During the 17 months that this project lasted, an integrated study has been performed, starting from the design and synthesis of the copolymers till their incorporation in photovoltaic devices and the evaluation of their performance. The copolymer that we opted to study is the poly(3-hexyl thiophene)-b-polyisoprene, P3HT-b-PI, rod-b-coil block copolymer, with P3HT being the rod-like block and PI the coil-like one. P3HT is used in order to exploit its semiconducting nature as the electron-donor in photovoltaic devices. PI was chosen due to its low glass transition temperature (~ -50oC – -70oC), which suggests that the PI chains are not frozen at room temperature. P3HT-b-PI copolymers of various total molecular weights and volume fractions of the rod-like block in the copolymer, f(P3HT), have been synthesized and the ternary blends formed upon blending the P3HT-b-PI copolymer with the respective P3HT and PI homopolymers have been studied. Initial characterization of the blends by means of differential scanning calorimetry, DSC, has been performed and it will be complemented by small and wide angle x-ray scattering experiments, SAXS/WAXS, in order to derive the complete phase diagrams of these blends. Next, we utilized the synthesized P3HT-b-PI copolymers to fabricate photovoltaic devices. These solar cells comprise PCBM : P3HT : P3HT-b-PI ternary blends as the active layer, where PCBM stands for [6,6]-phenyl-C61-butyric acid methyl ester and it is a fullerene-based electron-acceptor small molecule. Thus, we were able to study the effect of the incorporation of the rod-b-coil copolymer P3HT-b-PI in the structure of the archetypical P3HT:PCBM active layers, and relate it to the device performance of the corresponding solar cells. An extensive study of the morphology of the resulting active layers have been performed by means of optical microscopy, scanning force microscopy, UV-vis absorption spectroscopy, neutron reflectometry, and grazing incidence X-ray diffraction, GIXD. This detailed characterization revealed that the P3HT-b-PI copolymer acts as a nucleation agent, promoting the crystallization of P3HT. We concluded that the presence of the copolymer drives the formation of an optimized bulk heterojunction network that stimulates photon absorption, efficient exciton dissociation and improved charge transport. Subsequently, a maximum power conversion efficiency of 4.5 + 0.1% was achieved.

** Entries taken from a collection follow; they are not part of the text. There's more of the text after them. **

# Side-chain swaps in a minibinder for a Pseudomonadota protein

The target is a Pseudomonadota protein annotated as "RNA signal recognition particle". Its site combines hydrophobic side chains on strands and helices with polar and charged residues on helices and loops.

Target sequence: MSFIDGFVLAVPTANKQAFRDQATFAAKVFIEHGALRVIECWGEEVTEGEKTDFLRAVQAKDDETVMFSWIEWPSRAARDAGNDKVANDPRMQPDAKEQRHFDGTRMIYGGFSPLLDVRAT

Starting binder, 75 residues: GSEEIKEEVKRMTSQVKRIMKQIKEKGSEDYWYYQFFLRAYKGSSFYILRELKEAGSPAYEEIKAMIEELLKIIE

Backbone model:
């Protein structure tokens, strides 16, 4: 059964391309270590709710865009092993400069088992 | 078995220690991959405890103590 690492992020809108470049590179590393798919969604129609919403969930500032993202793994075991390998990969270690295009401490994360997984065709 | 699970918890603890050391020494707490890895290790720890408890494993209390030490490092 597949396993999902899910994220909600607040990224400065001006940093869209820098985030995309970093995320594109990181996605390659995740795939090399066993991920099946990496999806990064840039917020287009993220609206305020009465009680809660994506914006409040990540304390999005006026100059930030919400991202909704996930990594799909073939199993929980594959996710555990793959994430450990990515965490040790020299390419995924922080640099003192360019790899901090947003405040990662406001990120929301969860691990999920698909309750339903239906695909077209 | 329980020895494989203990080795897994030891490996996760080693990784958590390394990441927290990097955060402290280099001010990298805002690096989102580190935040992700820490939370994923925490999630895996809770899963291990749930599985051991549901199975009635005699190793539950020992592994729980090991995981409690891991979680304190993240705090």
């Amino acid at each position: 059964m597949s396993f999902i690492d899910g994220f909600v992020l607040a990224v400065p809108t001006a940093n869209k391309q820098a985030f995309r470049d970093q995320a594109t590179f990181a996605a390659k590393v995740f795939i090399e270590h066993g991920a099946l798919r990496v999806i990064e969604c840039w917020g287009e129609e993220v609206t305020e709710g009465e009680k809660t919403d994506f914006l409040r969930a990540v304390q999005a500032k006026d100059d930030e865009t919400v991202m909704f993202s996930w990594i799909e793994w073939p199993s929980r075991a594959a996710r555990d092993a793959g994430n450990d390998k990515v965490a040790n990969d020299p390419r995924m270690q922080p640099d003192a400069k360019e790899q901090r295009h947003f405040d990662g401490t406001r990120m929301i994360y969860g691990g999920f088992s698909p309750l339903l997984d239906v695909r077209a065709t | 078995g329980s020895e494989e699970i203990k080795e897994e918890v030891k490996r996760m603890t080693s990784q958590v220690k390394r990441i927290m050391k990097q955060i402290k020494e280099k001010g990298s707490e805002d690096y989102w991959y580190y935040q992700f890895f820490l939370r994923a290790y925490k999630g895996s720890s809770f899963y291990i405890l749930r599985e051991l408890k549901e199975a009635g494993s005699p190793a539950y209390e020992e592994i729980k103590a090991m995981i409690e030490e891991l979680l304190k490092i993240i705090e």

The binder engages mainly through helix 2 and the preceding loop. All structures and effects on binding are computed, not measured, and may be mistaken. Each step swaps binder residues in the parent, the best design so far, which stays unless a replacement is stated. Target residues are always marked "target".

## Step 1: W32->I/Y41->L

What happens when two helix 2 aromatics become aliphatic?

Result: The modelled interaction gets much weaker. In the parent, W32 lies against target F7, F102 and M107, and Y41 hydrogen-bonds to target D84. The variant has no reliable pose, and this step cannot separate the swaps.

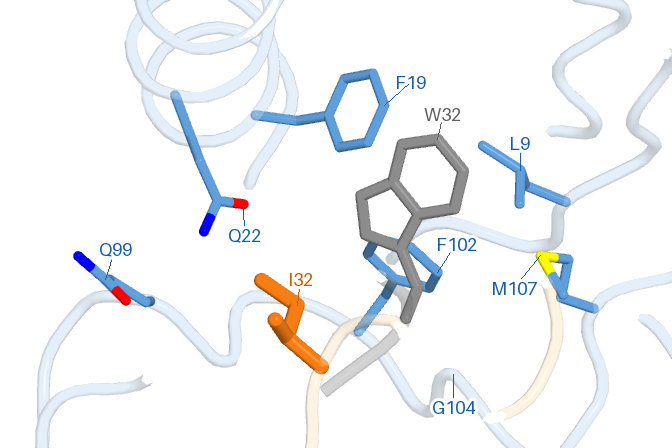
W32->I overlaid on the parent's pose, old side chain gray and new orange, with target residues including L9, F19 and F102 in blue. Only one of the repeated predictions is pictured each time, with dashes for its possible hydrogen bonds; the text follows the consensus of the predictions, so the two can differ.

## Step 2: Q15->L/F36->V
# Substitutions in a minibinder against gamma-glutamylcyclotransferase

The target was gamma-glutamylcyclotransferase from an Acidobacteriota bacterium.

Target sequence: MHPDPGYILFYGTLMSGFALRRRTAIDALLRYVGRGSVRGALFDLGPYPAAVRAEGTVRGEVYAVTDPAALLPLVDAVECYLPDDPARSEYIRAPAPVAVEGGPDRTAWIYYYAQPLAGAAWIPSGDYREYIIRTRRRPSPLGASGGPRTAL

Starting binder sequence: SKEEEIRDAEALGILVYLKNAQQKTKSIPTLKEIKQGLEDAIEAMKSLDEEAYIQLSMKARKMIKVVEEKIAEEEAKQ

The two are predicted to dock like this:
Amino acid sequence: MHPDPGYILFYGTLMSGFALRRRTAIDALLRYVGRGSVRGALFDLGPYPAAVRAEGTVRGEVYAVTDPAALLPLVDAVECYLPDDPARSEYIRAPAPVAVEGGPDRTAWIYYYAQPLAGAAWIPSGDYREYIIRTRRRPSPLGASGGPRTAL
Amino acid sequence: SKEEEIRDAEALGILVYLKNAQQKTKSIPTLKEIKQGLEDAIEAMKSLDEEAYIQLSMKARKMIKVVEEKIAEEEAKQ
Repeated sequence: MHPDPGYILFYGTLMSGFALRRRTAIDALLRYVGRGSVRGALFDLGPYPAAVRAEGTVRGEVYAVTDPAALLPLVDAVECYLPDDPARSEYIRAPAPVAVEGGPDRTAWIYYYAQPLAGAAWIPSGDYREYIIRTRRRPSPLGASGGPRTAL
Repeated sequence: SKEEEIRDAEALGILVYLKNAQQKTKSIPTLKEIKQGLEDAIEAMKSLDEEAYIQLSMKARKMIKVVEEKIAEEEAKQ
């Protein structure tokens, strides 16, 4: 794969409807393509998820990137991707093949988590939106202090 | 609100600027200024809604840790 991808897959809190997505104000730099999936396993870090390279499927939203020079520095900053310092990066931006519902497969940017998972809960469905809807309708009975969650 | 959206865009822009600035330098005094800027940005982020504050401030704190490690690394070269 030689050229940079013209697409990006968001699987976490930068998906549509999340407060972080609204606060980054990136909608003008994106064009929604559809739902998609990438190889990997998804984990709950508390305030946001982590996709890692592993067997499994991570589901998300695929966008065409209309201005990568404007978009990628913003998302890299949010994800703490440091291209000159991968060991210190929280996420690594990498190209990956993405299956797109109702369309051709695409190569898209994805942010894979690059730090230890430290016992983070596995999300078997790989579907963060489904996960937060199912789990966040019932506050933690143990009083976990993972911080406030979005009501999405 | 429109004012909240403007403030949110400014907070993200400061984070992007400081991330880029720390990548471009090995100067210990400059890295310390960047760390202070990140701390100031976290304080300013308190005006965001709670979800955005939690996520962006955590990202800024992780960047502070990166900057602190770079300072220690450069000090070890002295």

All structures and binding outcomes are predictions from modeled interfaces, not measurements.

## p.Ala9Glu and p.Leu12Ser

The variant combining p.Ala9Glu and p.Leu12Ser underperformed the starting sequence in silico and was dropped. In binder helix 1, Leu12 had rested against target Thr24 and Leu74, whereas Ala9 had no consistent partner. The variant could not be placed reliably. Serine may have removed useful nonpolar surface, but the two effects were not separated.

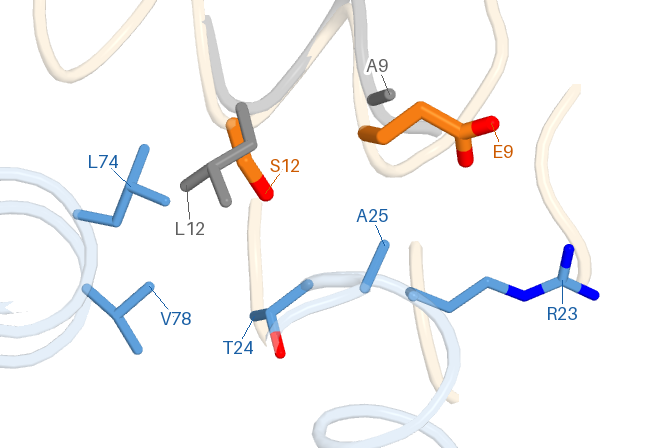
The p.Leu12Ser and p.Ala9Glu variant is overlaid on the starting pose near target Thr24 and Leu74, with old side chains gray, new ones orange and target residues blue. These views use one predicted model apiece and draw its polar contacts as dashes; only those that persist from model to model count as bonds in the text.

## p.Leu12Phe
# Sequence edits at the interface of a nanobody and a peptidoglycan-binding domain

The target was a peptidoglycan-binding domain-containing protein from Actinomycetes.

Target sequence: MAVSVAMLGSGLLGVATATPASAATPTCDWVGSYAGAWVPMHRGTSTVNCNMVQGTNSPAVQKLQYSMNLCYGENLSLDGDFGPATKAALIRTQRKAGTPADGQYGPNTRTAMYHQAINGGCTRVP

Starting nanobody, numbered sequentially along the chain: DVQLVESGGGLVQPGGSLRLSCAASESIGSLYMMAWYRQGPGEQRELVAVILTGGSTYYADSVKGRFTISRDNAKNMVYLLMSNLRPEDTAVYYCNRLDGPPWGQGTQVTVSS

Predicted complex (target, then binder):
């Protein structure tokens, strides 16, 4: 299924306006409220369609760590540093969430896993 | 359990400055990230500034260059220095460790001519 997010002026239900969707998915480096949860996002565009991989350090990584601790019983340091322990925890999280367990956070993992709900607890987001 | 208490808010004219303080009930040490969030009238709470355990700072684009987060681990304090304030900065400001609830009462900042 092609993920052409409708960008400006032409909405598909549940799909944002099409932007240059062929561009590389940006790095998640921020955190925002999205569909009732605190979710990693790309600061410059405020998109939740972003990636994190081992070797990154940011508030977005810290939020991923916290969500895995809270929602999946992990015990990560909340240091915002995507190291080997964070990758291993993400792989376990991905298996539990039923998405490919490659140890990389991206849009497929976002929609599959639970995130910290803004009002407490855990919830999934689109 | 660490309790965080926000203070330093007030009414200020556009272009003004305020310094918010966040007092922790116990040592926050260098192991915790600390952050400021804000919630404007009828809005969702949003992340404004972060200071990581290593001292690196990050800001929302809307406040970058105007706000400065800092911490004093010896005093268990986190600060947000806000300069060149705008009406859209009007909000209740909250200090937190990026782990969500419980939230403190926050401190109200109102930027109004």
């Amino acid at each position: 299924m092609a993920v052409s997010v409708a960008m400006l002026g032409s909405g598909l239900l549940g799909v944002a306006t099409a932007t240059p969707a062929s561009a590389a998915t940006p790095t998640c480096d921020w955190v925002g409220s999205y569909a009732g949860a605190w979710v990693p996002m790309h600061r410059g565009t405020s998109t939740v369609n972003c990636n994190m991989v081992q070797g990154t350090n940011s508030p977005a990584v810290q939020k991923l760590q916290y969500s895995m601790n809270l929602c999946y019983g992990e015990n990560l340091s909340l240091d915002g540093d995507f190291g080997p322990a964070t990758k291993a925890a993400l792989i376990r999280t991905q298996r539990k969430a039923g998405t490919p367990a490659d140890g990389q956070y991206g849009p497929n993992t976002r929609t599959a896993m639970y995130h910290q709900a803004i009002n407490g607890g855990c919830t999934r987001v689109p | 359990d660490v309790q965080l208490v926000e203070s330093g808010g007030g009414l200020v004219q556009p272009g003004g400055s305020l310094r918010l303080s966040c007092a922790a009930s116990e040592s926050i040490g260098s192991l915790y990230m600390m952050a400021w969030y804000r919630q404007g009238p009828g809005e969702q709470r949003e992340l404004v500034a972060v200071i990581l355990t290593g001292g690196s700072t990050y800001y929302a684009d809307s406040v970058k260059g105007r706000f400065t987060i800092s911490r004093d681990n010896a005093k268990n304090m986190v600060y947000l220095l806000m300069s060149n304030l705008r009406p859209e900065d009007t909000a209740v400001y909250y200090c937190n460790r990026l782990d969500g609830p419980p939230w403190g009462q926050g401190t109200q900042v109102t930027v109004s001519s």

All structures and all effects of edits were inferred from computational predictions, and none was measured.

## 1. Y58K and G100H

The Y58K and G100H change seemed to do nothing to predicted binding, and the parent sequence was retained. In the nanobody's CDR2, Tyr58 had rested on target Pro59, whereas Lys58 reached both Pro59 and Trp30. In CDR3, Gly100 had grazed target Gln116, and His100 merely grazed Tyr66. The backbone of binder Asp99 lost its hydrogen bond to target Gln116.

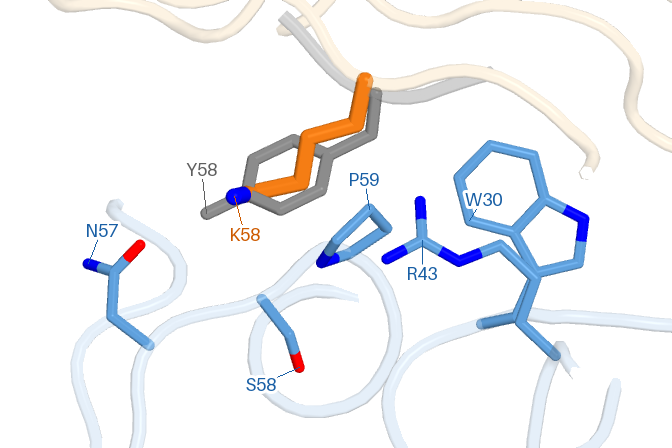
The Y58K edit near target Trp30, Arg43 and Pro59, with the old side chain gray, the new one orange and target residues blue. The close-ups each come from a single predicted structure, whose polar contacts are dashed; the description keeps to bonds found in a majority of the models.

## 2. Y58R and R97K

Our study demonstrates that adding a wisely-designed block copolymer into the archetypical P3HT:PCBM BHJ is a valuable and efficient method to optimize the active layer morphology and to improve device performance in the corresponding organic photovoltaic cells. Our approach can be implemented in any pair of donor/acceptor materials, as long as the block copolymer that will be used is wisely chosen. Thus, efficiencies above the 4.5% one that we achieved can be reached. A subsequent large-scale integration of our method to devices could result in the commercialization of our products, which would benefit the EU in a community level and contribute positively in the competitiveness of Europe with other countries.